October is here. The spook season has again commenced. Sometimes it helps to go back to one of the progenitors of American hauntings: Sleepy Hollow. The original story is over two hundred years old. Adaptations of the tale are almost a Halloween tradition at this point. From the animated versions to the Tim Burton film, Sleepy Hollow and the Headless Horsemen remain perennial. This tradition continues on with the graphic novel Hollow by Shannon Watters, Branden Boyer-White, Berenice Nelle, Kaitlyn Musto, Kieran Quigley, Gonçalo Lopes, and Jim Campbell.
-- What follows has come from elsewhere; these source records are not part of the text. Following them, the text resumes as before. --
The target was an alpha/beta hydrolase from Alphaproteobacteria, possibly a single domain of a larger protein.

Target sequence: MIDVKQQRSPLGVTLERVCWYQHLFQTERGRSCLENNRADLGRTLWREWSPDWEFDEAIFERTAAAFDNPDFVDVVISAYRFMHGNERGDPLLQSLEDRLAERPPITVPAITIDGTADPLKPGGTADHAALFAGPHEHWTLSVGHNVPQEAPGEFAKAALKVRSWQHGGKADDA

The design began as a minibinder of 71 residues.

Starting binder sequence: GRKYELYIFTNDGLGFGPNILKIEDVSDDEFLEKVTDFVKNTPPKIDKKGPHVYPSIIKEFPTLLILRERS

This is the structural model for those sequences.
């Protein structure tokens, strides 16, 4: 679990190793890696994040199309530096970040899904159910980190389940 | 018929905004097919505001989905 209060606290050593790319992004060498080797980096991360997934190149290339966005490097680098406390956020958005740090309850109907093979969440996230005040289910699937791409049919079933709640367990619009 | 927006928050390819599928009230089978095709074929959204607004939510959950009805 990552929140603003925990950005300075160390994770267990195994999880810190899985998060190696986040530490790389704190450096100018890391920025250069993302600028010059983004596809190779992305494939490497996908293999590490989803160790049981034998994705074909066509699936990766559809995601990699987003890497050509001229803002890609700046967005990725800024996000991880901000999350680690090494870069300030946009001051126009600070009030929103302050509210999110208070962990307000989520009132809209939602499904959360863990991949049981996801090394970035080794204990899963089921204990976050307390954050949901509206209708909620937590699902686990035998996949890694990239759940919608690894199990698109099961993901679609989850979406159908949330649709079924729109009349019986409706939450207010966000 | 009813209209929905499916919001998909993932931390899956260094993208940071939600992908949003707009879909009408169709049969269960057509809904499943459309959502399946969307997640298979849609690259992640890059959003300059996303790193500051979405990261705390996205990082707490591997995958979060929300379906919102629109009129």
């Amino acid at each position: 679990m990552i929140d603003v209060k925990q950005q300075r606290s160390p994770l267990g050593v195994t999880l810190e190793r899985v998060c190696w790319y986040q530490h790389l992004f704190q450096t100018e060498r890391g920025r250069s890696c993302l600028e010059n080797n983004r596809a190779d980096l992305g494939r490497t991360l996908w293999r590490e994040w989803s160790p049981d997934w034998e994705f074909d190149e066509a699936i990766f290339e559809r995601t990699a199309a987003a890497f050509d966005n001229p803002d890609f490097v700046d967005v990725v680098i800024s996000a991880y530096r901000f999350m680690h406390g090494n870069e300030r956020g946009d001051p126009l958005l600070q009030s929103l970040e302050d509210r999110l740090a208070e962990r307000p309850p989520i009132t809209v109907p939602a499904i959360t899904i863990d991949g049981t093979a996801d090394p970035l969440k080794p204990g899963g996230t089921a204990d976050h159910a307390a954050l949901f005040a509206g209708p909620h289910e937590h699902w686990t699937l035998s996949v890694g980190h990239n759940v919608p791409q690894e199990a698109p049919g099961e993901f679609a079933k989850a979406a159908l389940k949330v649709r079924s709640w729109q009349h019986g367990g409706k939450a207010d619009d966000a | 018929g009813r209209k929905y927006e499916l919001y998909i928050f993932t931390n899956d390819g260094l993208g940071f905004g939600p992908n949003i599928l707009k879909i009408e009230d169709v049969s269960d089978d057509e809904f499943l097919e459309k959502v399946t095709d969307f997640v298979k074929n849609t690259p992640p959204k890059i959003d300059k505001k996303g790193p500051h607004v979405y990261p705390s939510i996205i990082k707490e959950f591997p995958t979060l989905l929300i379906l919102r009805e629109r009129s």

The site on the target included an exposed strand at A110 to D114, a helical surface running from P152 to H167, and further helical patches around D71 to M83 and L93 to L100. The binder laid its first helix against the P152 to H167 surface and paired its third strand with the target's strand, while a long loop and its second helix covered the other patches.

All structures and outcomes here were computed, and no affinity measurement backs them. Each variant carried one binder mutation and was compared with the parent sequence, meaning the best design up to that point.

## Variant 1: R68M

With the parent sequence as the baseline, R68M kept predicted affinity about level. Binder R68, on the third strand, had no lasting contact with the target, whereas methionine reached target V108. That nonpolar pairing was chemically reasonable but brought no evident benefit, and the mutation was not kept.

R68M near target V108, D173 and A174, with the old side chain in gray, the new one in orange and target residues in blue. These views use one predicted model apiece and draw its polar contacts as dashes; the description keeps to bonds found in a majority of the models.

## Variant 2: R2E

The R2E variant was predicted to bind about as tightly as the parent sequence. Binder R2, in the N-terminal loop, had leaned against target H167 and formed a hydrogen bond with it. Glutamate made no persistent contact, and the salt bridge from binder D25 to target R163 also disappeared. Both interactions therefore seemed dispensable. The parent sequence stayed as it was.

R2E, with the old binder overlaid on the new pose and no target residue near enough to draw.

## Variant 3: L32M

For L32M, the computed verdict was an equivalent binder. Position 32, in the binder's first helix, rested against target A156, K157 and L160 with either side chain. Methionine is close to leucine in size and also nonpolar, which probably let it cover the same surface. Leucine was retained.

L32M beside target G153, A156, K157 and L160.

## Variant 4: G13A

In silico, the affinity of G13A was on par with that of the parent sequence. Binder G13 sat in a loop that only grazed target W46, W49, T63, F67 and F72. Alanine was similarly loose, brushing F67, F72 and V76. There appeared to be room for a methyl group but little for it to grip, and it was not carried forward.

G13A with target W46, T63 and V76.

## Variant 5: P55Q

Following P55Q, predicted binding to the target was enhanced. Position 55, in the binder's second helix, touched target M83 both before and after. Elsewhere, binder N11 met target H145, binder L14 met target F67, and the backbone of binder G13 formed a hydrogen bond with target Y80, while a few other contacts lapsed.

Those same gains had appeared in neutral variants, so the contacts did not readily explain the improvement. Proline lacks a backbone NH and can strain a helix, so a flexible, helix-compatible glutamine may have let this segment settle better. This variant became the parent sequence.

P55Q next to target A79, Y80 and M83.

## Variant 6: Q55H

A recent transplant to Sleepy Hollow, Izzy Crane doesn’t believe in ghosts or the paranormal. More concerned with finding a good spot to research, Izzy only wants to get through high school with a minimal amount of Headless Horsemen encounters despite the town branding the figure as a mascot on everything from pizza shops to ambulances.

Of course, the legend is real. It has to be in a town like this. But the legend itself is different. Less a cursed haunting hanging over the town, the Headless Horsemen is a protector here—a lone soldier protecting the Van Tassel family from certain death by mysterious hands. But those mysterious hands have only grown more powerful over the centuries as they find new ways to try to end the Van Tassel bloodline.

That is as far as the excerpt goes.